PROBLEM REQUIREMENTS —
Please copy out the entries exactly, skipping any pictures.

### SUPPLIED RECORDS

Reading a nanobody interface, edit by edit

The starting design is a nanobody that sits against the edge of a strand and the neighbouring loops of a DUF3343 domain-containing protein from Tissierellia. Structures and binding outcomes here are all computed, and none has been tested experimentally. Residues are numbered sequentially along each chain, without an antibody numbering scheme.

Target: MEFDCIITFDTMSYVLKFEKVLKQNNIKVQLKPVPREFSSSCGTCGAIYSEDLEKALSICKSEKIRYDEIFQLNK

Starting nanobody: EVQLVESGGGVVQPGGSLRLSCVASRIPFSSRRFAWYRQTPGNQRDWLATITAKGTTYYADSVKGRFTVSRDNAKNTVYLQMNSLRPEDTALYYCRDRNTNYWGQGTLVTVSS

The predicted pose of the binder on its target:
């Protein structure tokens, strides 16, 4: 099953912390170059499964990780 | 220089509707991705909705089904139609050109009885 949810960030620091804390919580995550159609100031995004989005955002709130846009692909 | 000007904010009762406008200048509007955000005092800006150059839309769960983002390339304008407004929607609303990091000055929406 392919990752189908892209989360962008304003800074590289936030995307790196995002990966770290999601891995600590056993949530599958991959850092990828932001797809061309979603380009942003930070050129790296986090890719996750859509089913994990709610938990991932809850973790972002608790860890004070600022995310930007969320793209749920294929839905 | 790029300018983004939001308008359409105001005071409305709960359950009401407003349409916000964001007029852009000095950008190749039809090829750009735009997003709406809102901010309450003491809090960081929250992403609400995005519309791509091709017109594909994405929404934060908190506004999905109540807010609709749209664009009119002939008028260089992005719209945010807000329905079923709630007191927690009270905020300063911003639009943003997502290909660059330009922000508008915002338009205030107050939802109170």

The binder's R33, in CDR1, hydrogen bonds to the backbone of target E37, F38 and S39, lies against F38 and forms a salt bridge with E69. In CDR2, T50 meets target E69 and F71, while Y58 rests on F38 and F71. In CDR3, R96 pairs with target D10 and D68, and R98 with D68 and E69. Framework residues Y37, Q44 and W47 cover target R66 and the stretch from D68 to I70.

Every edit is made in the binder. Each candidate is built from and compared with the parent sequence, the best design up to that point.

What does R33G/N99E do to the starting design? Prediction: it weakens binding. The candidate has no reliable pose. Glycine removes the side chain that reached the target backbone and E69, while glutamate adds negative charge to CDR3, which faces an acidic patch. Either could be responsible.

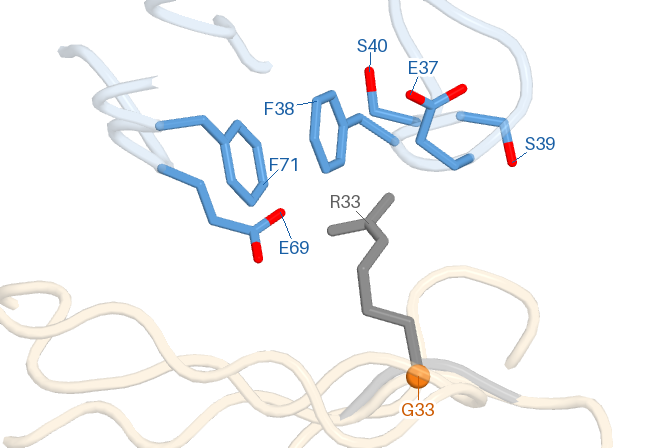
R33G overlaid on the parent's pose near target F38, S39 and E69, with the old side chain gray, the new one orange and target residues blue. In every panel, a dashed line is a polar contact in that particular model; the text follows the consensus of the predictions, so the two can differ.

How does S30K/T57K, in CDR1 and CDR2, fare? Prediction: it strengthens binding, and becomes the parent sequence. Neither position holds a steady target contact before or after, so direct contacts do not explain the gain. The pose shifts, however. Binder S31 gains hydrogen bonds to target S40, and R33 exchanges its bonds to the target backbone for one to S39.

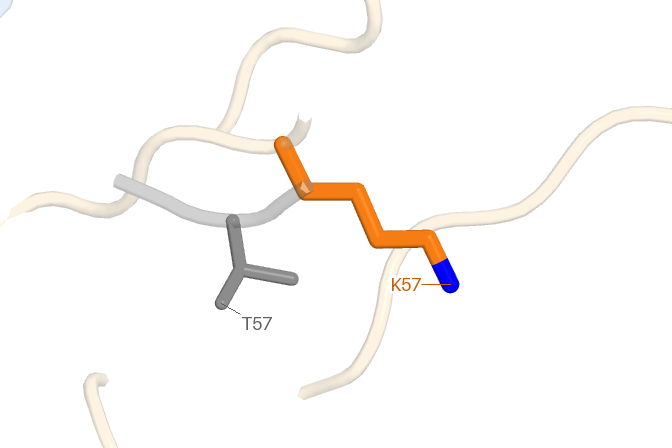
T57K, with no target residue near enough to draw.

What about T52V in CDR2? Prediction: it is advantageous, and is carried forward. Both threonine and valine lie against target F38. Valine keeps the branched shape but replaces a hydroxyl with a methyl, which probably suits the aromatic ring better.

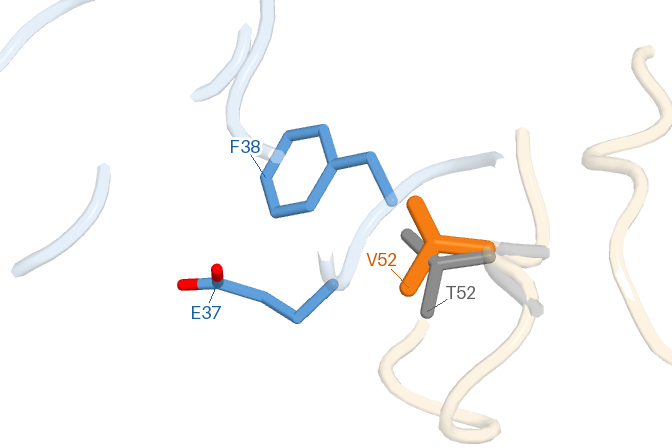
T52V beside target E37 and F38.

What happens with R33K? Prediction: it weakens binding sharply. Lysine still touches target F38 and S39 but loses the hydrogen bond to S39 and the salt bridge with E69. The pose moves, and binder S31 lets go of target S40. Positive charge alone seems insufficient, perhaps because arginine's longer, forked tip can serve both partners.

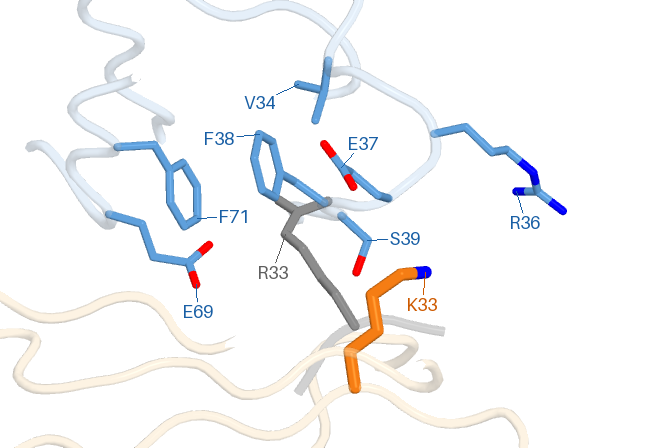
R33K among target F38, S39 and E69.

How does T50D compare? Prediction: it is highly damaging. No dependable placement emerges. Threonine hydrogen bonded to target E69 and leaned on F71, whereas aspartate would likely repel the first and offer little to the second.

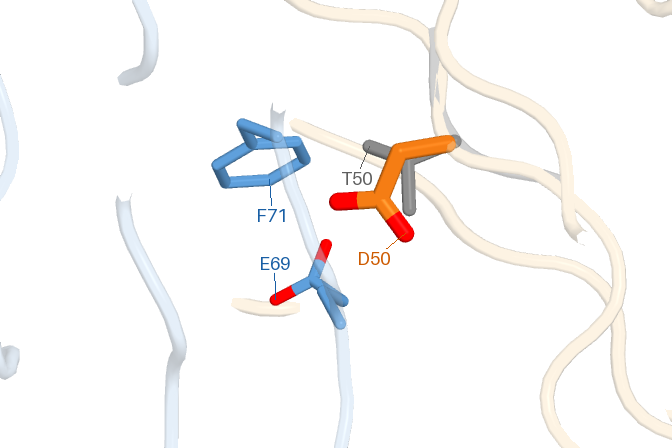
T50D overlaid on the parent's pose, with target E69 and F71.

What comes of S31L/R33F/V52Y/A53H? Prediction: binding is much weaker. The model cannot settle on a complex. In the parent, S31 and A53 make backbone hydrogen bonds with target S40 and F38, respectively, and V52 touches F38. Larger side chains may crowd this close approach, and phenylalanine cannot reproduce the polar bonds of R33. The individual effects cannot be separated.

######

TASK SOLUTION —
Reading a nanobody interface, edit by edit

The starting design is a nanobody that sits against the edge of a strand and the neighbouring loops of a DUF3343 domain-containing protein from Tissierellia. Structures and binding outcomes here are all computed, and none has been tested experimentally. Residues are numbered sequentially along each chain, without an antibody numbering scheme.

Target: MEFDCIITFDTMSYVLKFEKVLKQNNIKVQLKPVPREFSSSCGTCGAIYSEDLEKALSICKSEKIRYDEIFQLNK

Starting nanobody: EVQLVESGGGVVQPGGSLRLSCVASRIPFSSRRFAWYRQTPGNQRDWLATITAKGTTYYADSVKGRFTVSRDNAKNTVYLQMNSLRPEDTALYYCRDRNTNYWGQGTLVTVSS

The predicted pose of the binder on its target:
């Protein structure tokens, strides 16, 4: 099953912390170059499964990780 | 220089509707991705909705089904139609050109009885 949810960030620091804390919580995550159609100031995004989005955002709130846009692909 | 000007904010009762406008200048509007955000005092800006150059839309769960983002390339304008407004929607609303990091000055929406 392919990752189908892209989360962008304003800074590289936030995307790196995002990966770290999601891995600590056993949530599958991959850092990828932001797809061309979603380009942003930070050129790296986090890719996750859509089913994990709610938990991932809850973790972002608790860890004070600022995310930007969320793209749920294929839905 | 790029300018983004939001308008359409105001005071409305709960359950009401407003349409916000964001007029852009000095950008190749039809090829750009735009997003709406809102901010309450003491809090960081929250992403609400995005519309791509091709017109594909994405929404934060908190506004999905109540807010609709749209664009009119002939008028260089992005719209945010807000329905079923709630007191927690009270905020300063911003639009943003997502290909660059330009922000508008915002338009205030107050939802109170």

The binder's R33, in CDR1, hydrogen bonds to the backbone of target E37, F38 and S39, lies against F38 and forms a salt bridge with E69. In CDR2, T50 meets target E69 and F71, while Y58 rests on F38 and F71. In CDR3, R96 pairs with target D10 and D68, and R98 with D68 and E69. Framework residues Y37, Q44 and W47 cover target R66 and the stretch from D68 to I70.

Every edit is made in the binder. Each candidate is built from and compared with the parent sequence, the best design up to that point.

What does R33G/N99E do to the starting design? Prediction: it weakens binding. The candidate has no reliable pose. Glycine removes the side chain that reached the target backbone and E69, while glutamate adds negative charge to CDR3, which faces an acidic patch. Either could be responsible.

R33G overlaid on the parent's pose near target F38, S39 and E69, with the old side chain gray, the new one orange and target residues blue. In every panel, a dashed line is a polar contact in that particular model; the text follows the consensus of the predictions, so the two can differ.

How does S30K/T57K, in CDR1 and CDR2, fare? Prediction: it strengthens binding, and becomes the parent sequence. Neither position holds a steady target contact before or after, so direct contacts do not explain the gain. The pose shifts, however. Binder S31 gains hydrogen bonds to target S40, and R33 exchanges its bonds to the target backbone for one to S39.

T57K, with no target residue near enough to draw.

What about T52V in CDR2? Prediction: it is advantageous, and is carried forward. Both threonine and valine lie against target F38. Valine keeps the branched shape but replaces a hydroxyl with a methyl, which probably suits the aromatic ring better.

T52V beside target E37 and F38.

What happens with R33K? Prediction: it weakens binding sharply. Lysine still touches target F38 and S39 but loses the hydrogen bond to S39 and the salt bridge with E69. The pose moves, and binder S31 lets go of target S40. Positive charge alone seems insufficient, perhaps because arginine's longer, forked tip can serve both partners.

R33K among target F38, S39 and E69.

How does T50D compare? Prediction: it is highly damaging. No dependable placement emerges. Threonine hydrogen bonded to target E69 and leaned on F71, whereas aspartate would likely repel the first and offer little to the second.

T50D overlaid on the parent's pose, with target E69 and F71.

What comes of S31L/R33F/V52Y/A53H? Prediction: binding is much weaker. The model cannot settle on a complex. In the parent, S31 and A53 make backbone hydrogen bonds with target S40 and F38, respectively, and V52 touches F38. Larger side chains may crowd this close approach, and phenylalanine cannot reproduce the polar bonds of R33. The individual effects cannot be separated.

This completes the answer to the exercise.